Enfortumab vedotin is an investigational antibody-drug conjugate (ADC) that targets Nectin-4, a protein that is highly expressed in urothelial cancers., Based on the results of the EV-201 trial, the companies plan to submit a Biologics License Application (BLA) for enfortumab vedotin to the U.S. Food and Drug Administration (FDA) this year. Based on preliminary results from the phase 1 EV-101 trial, the FDA granted enfortumab vedotin Breakthrough Therapy designation for people with locally advanced or metastatic urothelial cancer whose disease has progressed during or following checkpoint inhibitor therapy.
"Outcomes for patients diagnosed with locally advanced or metastatic urothelial cancer are generally poor, and treatment options after initial chemotherapy and immunotherapy are very limited," said Daniel P. Petrylak, M.D., Professor of Medicine and of Urology, Yale Cancer Center, New Haven. "These data have the potential to change the treatment course of advanced urothelial cancer, and it is gratifying to see these results for patients."
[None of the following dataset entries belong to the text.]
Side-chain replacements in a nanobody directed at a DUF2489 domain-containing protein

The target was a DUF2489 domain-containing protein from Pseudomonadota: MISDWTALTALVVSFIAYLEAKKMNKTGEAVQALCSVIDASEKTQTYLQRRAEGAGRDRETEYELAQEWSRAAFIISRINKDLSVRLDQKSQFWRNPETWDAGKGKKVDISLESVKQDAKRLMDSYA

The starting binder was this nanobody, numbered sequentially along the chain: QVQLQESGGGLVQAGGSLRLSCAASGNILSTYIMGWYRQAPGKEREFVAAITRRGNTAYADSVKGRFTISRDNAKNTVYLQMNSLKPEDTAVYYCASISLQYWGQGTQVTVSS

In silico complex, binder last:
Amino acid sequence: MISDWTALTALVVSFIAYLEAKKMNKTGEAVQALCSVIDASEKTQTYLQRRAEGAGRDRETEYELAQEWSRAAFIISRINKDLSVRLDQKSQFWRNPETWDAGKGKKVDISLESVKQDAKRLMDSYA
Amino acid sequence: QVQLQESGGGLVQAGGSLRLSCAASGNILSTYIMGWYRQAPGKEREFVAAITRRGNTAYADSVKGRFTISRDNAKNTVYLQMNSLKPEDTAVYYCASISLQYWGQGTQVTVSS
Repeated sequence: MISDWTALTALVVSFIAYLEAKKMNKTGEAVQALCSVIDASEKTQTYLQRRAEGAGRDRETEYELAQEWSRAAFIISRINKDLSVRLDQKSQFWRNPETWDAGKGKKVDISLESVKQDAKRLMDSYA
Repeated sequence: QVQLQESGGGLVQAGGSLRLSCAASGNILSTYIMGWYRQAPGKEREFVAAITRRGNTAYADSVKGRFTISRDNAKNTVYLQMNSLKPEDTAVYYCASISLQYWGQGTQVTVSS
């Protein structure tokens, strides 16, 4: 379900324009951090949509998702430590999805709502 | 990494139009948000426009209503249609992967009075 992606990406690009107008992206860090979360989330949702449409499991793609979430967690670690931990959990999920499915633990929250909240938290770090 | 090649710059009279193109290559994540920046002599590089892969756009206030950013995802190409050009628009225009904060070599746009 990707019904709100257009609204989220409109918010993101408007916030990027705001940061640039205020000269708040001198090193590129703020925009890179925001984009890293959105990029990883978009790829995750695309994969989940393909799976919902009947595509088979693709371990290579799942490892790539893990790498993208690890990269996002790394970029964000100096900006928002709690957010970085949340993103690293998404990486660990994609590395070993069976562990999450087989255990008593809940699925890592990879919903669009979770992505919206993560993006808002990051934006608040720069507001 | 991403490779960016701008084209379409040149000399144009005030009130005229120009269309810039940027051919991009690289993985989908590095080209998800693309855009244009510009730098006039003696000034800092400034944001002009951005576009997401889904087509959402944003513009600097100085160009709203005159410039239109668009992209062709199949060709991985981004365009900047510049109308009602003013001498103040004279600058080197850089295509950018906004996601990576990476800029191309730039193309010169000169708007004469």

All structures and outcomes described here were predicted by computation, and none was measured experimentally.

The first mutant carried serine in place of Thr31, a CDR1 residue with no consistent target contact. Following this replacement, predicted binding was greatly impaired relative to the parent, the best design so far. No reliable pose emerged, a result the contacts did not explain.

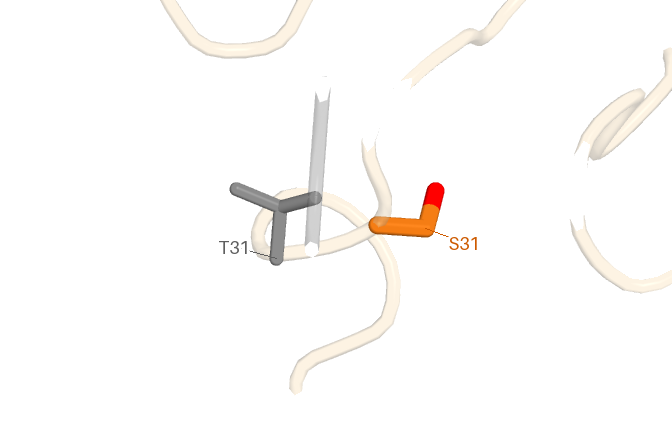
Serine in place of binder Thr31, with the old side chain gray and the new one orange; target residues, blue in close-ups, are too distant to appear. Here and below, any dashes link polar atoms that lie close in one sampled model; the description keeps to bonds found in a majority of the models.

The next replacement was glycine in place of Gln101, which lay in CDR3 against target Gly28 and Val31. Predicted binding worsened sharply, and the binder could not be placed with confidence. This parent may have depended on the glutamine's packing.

"Even with the recent introduction of new therapies, there remains a need for continued innovation in the treatment of urothelial cancer, and if approved, we hope to bring this potential treatment to physicians and patients as quickly as possible," said Andrew Krivoshik, M.D., Ph.D., Senior Vice President and Oncology Therapeutic Area Head at Astellas.
"We are encouraged that enfortumab vedotin is the first novel therapy to demonstrate substantial clinical activity in these difficult-to-treat patients who currently have limited treatment options," said Roger Dansey, M.D., Chief Medical Officer at Seattle Genetics.
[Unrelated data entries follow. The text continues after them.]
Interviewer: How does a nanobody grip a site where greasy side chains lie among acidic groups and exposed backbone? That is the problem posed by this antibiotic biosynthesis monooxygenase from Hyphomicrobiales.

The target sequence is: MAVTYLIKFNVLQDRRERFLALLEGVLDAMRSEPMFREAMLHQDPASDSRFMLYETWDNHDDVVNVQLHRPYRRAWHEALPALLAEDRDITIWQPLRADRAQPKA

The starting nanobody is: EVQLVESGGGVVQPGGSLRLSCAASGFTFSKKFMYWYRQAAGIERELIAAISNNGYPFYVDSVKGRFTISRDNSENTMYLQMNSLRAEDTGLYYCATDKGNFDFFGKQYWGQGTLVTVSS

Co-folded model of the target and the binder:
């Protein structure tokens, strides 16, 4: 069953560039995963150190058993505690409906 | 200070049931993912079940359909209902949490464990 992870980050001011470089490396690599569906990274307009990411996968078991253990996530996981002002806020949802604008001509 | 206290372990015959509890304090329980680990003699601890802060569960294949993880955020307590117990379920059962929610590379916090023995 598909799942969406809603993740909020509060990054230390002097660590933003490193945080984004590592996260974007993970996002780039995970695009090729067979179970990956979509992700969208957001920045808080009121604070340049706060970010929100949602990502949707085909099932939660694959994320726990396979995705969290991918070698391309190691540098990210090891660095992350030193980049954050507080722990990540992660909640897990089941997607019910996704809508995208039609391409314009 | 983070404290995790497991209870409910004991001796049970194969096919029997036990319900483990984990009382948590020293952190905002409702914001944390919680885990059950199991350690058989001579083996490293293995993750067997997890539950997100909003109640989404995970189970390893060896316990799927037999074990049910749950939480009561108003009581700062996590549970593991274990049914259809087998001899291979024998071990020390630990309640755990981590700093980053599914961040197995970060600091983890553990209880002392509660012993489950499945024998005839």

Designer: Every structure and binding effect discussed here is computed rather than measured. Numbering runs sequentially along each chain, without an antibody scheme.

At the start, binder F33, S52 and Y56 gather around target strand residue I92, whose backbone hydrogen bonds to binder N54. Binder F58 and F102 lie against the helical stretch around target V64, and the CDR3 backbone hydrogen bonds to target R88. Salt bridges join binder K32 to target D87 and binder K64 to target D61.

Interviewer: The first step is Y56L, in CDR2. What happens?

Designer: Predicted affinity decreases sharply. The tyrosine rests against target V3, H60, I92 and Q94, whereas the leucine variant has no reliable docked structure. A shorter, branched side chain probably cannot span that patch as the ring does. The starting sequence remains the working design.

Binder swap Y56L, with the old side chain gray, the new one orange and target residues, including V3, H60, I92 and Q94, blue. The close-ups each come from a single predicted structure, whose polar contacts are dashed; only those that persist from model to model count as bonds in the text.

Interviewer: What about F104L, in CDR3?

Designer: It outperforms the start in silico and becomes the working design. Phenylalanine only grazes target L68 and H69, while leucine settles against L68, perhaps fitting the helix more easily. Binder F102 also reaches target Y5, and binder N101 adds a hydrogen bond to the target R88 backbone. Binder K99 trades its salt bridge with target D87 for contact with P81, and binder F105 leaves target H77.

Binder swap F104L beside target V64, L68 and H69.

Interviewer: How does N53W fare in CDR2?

A global, randomized phase 3 confirmatory clinical trial (EV-301) is ongoing and is intended to support global registrations. Another trial (EV-103) is underway to evaluate enfortumab vedotin in earlier lines of treatment for patients with locally advanced or metastatic urothelial cancer, including in combination with pembrolizumab and/or platinum chemotherapy in newly diagnosed patients as well as patients who progressed from earlier-stage disease.
EV-201 Study Results
In the first cohort of the EV-201 study, 125 patients were treated with enfortumab vedotin. The primary endpoint of confirmed objective response rate (ORR) was 44 percent per blinded independent central review (BICR) [(55/125; 95% CI: 35.1-53.2)]. The overall duration of response (DoR), a key secondary endpoint, was 7.6 months (range 0.95-11.3+).
Most responses occurred within the first cycle of treatment, and were observed across all pre-specified patient subgroups irrespective of lines of therapy, response to prior PD-1/L1 inhibitor, or presence of liver metastases:
- Three or more prior therapies: 41 percent ORR (26/63)
- Non-responders to PD-1/L1 inhibitors: 41 percent ORR (41/100)
- Liver metastases: 38 percent ORR (19/50)
Median overall survival (OS) was 11.7 months (95% CI:9.1-not reached), and the median progression-free survival (PFS) was 5.8 months (95% CI:4.9-7.5).
- The most common treatment-related adverse events (AEs) occurring in more than 40 percent of patients were fatigue (50 percent (62/125)); alopecia (49 percent (61/125)); rash (48 percent (60/125)); decreased appetite (44 percent (55/125)); taste distortion (40 percent (50/125)); and peripheral neuropathy (50 percent (63/125)).
- Most peripheral neuropathy (94 percent) and rash (75 percent) were less than or equal to Grade 2 in severity. Hyperglycemia occurred in 11 percent of patients (14/125).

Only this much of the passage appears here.